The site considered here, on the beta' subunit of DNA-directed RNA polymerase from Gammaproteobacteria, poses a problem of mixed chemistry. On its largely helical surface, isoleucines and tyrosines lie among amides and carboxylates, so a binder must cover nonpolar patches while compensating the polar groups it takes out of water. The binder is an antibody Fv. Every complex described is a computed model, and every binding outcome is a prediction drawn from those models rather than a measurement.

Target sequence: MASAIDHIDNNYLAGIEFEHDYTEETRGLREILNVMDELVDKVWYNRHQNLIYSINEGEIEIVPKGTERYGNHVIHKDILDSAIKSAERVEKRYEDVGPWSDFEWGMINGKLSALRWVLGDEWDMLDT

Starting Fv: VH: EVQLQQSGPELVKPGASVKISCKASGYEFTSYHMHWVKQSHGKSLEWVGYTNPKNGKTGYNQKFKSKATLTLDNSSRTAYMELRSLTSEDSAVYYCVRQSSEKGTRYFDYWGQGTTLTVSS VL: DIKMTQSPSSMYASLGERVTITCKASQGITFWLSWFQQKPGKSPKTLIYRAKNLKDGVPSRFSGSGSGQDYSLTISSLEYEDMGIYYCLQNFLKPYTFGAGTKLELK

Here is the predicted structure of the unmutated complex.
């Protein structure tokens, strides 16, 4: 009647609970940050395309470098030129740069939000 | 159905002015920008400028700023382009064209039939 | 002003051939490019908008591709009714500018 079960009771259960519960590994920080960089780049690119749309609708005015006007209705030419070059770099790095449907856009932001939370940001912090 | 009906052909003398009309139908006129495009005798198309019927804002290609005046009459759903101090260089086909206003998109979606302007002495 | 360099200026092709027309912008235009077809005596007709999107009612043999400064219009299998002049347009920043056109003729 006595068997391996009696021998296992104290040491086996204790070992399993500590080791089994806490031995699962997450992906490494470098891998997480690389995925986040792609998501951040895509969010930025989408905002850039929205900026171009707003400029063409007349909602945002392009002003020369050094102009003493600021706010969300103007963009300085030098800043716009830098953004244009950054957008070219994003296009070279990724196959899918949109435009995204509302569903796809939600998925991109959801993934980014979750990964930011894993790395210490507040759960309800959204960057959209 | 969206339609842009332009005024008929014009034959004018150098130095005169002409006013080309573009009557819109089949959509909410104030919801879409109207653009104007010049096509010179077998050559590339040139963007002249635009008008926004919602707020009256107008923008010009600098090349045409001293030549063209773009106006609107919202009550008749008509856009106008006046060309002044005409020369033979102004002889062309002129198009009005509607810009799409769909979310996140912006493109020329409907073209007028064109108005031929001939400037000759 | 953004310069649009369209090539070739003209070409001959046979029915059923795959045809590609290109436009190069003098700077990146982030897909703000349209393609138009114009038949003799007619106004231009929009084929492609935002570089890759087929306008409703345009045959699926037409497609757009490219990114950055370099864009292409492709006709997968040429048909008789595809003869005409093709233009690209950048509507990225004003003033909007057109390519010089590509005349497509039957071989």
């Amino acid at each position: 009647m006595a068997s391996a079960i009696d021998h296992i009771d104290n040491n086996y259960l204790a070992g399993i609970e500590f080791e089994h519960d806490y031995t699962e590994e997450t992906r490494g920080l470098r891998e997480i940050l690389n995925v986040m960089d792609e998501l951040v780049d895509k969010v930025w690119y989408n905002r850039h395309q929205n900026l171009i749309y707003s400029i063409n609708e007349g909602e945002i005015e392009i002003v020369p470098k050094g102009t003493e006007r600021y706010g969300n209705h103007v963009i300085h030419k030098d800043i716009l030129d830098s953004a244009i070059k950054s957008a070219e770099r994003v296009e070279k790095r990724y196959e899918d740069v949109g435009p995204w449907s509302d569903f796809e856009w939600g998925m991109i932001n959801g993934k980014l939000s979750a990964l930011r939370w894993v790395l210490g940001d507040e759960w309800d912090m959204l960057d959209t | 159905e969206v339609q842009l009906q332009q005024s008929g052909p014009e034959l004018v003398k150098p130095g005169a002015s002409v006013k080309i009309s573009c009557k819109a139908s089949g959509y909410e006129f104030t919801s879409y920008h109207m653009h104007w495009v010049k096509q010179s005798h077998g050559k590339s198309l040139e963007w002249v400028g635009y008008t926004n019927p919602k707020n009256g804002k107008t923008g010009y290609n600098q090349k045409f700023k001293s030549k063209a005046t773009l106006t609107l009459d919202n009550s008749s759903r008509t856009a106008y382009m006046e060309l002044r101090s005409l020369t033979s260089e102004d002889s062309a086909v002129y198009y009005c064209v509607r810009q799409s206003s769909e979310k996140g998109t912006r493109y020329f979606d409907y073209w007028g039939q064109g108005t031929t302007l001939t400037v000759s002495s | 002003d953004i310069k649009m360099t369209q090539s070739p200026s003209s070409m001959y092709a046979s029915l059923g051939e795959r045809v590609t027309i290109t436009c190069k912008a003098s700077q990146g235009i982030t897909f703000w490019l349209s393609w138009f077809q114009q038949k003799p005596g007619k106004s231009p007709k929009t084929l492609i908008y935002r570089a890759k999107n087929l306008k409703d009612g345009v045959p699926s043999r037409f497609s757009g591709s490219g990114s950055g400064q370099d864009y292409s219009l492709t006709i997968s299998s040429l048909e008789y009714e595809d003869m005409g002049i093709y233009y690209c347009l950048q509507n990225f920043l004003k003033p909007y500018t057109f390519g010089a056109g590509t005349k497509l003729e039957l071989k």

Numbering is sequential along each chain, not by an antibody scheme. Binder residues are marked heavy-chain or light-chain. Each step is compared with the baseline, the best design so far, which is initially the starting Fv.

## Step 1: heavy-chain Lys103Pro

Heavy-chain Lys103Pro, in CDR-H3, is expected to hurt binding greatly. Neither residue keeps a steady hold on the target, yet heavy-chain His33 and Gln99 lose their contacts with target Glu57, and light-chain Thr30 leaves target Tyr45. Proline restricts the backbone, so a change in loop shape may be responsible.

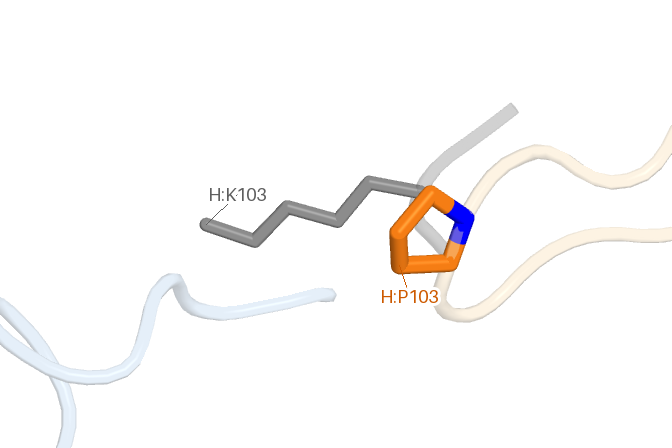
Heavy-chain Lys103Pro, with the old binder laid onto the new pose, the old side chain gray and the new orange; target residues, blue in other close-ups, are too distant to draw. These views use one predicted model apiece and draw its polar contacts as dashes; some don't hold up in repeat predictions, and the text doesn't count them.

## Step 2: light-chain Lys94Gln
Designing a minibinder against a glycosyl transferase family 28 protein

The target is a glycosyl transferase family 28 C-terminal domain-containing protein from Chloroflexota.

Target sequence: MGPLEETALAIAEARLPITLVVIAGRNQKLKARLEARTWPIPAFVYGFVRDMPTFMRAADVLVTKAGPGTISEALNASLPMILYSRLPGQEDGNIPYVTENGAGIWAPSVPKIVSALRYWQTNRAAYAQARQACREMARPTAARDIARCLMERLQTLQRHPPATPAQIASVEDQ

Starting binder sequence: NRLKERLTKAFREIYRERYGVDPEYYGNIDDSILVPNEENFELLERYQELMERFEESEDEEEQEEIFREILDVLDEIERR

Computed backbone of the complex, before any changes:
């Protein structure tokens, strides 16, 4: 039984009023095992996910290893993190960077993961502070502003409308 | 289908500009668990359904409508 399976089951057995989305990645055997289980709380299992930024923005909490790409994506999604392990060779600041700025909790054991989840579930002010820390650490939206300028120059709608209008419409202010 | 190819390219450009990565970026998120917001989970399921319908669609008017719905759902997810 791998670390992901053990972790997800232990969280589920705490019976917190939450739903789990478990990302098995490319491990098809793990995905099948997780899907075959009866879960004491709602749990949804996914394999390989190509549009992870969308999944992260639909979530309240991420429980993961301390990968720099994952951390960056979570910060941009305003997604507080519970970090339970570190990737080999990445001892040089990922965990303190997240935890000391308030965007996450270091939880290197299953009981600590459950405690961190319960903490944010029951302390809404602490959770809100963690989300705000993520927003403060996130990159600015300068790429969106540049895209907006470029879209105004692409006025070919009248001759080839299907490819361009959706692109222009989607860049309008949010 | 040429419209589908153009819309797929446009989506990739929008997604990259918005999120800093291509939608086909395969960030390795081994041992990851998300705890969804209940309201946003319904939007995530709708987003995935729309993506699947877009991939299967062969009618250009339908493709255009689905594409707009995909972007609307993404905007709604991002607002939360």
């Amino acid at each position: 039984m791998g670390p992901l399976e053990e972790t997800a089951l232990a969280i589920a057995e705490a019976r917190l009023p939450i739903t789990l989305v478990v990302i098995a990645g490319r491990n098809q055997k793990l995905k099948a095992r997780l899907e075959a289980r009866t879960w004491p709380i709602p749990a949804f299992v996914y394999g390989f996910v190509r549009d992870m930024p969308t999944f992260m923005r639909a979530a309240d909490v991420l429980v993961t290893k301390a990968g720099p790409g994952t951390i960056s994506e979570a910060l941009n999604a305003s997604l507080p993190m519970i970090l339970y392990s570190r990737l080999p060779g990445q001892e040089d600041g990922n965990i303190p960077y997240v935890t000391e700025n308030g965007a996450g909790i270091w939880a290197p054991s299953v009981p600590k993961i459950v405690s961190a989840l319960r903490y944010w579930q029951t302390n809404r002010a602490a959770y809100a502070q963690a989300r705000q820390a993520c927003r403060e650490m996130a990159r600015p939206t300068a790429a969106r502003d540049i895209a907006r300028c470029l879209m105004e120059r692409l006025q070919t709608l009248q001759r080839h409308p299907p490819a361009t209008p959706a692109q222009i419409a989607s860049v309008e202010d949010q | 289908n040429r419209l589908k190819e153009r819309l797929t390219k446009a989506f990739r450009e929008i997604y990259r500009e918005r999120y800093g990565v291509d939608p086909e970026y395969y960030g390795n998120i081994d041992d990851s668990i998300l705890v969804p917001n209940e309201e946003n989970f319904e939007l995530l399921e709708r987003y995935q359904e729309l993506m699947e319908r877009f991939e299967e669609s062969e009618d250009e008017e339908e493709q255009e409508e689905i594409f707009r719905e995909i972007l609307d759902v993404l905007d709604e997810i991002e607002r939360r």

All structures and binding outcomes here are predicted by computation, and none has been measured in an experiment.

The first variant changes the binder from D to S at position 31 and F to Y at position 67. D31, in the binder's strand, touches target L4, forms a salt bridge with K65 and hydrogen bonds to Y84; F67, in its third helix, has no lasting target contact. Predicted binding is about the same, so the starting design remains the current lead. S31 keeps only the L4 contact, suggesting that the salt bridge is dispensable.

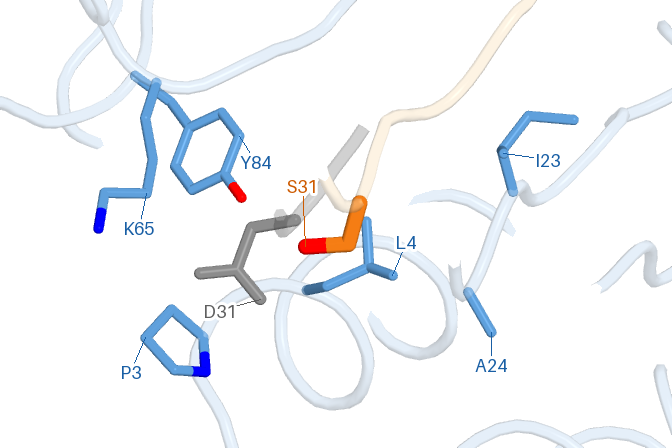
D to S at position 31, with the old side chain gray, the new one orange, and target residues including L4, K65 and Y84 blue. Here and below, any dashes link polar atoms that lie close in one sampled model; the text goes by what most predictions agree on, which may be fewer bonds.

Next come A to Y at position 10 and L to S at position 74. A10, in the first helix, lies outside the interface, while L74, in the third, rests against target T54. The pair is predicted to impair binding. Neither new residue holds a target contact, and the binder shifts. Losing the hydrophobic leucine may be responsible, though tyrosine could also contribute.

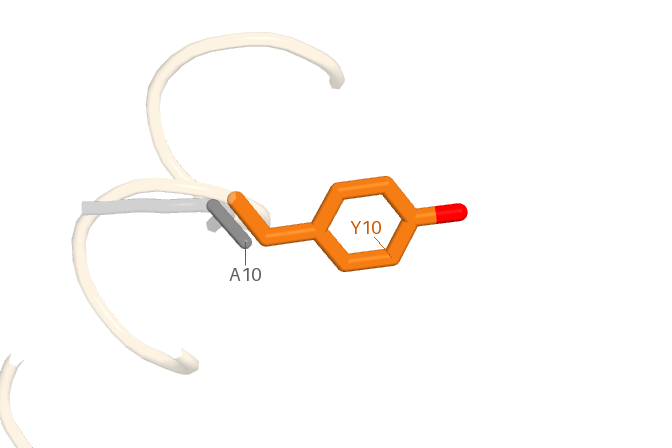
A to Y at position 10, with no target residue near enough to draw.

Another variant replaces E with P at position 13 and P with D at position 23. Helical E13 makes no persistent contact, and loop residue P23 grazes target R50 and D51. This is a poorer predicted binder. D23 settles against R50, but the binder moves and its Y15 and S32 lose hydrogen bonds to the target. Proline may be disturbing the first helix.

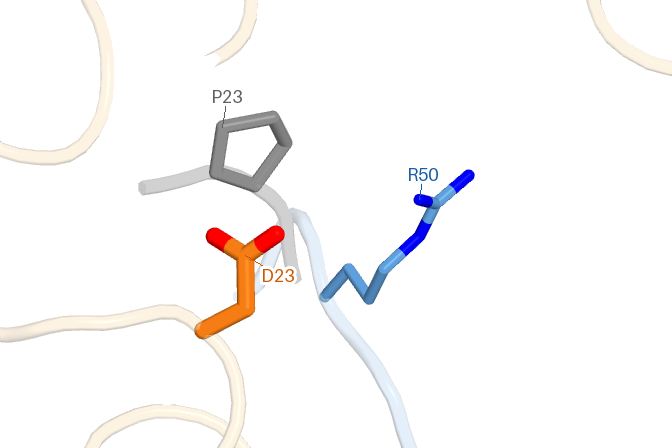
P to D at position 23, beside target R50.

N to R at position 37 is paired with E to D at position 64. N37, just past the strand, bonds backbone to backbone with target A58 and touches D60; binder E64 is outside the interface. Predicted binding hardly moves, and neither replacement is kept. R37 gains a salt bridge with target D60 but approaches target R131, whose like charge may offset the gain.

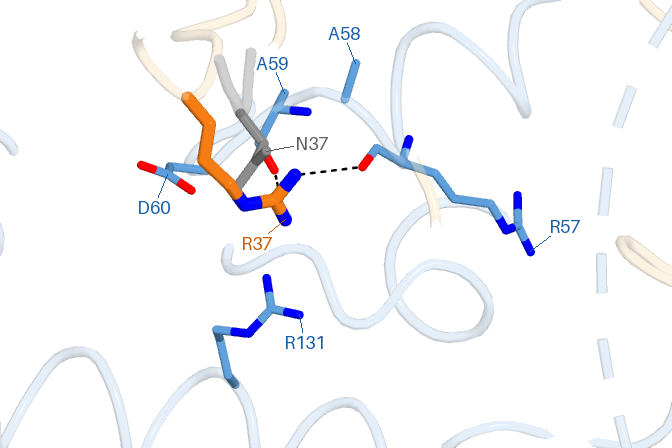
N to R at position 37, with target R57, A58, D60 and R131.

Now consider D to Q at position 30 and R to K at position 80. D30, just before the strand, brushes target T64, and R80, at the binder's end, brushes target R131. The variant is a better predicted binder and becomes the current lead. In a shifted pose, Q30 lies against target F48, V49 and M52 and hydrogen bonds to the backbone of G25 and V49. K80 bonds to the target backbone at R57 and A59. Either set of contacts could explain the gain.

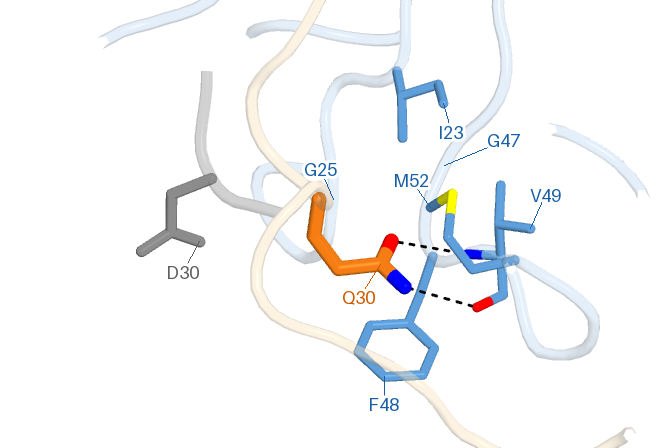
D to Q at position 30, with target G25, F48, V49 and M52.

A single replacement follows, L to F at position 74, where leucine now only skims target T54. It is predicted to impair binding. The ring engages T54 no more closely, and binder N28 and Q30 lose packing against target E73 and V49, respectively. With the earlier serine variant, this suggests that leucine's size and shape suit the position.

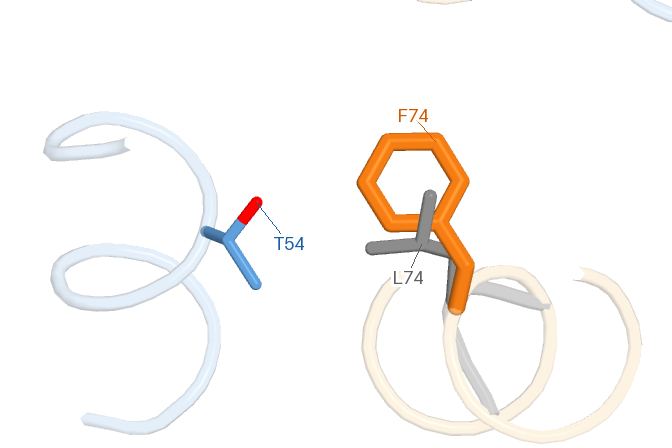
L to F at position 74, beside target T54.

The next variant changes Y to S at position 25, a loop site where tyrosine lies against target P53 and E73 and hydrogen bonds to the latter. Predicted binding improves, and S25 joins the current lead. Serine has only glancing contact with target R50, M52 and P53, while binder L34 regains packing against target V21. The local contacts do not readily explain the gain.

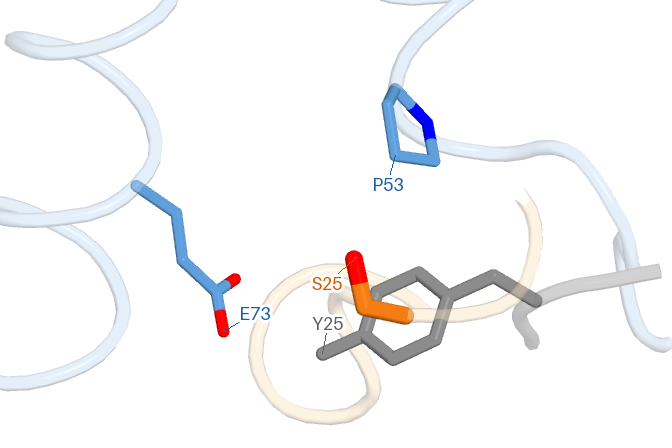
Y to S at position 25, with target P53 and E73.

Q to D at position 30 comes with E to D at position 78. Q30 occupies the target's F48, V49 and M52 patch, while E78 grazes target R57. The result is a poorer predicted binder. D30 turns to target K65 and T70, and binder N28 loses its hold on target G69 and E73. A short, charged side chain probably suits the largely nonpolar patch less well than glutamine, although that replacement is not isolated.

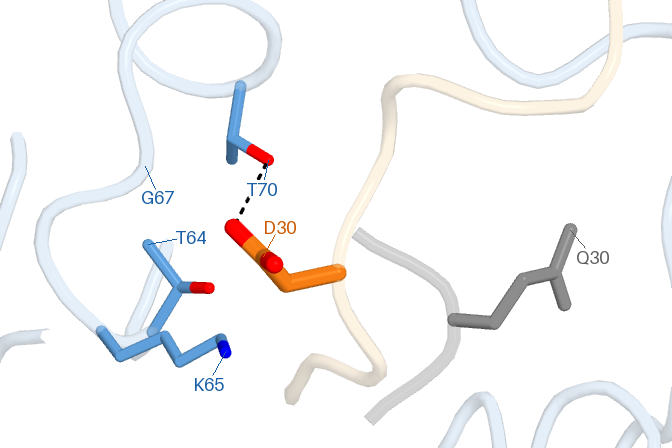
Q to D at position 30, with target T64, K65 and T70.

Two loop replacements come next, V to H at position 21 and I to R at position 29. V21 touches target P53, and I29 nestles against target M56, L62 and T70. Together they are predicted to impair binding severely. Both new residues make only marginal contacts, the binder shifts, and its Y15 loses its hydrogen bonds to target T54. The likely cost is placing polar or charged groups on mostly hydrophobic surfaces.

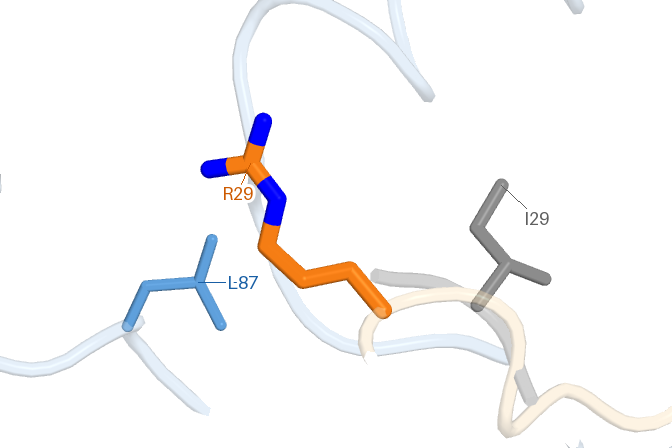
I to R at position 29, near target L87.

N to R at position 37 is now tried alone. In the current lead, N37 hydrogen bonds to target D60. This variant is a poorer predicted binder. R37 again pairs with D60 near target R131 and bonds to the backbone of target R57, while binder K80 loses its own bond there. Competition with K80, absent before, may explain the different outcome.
•••
• [Problem to work on] Without the pictures, give again exactly the lines above starting at the line containing "Q to D at position 30 comes" and ending at the line containing "Two loop replacements".

• [Solved exercise]
Q to D at position 30 comes with E to D at position 78. Q30 occupies the target's F48, V49 and M52 patch, while E78 grazes target R57. The result is a poorer predicted binder. D30 turns to target K65 and T70, and binder N28 loses its hold on target G69 and E73. A short, charged side chain probably suits the largely nonpolar patch less well than glutamine, although that replacement is not isolated.

Q to D at position 30, with target T64, K65 and T70.

Two loop replacements come next, V to H at position 21 and I to R at position 29. V21 touches target P53, and I29 nestles against target M56, L62 and T70. Together they are predicted to impair binding severely. Both new residues make only marginal contacts, the binder shifts, and its Y15 loses its hydrogen bonds to target T54. The likely cost is placing polar or charged groups on mostly hydrophobic surfaces.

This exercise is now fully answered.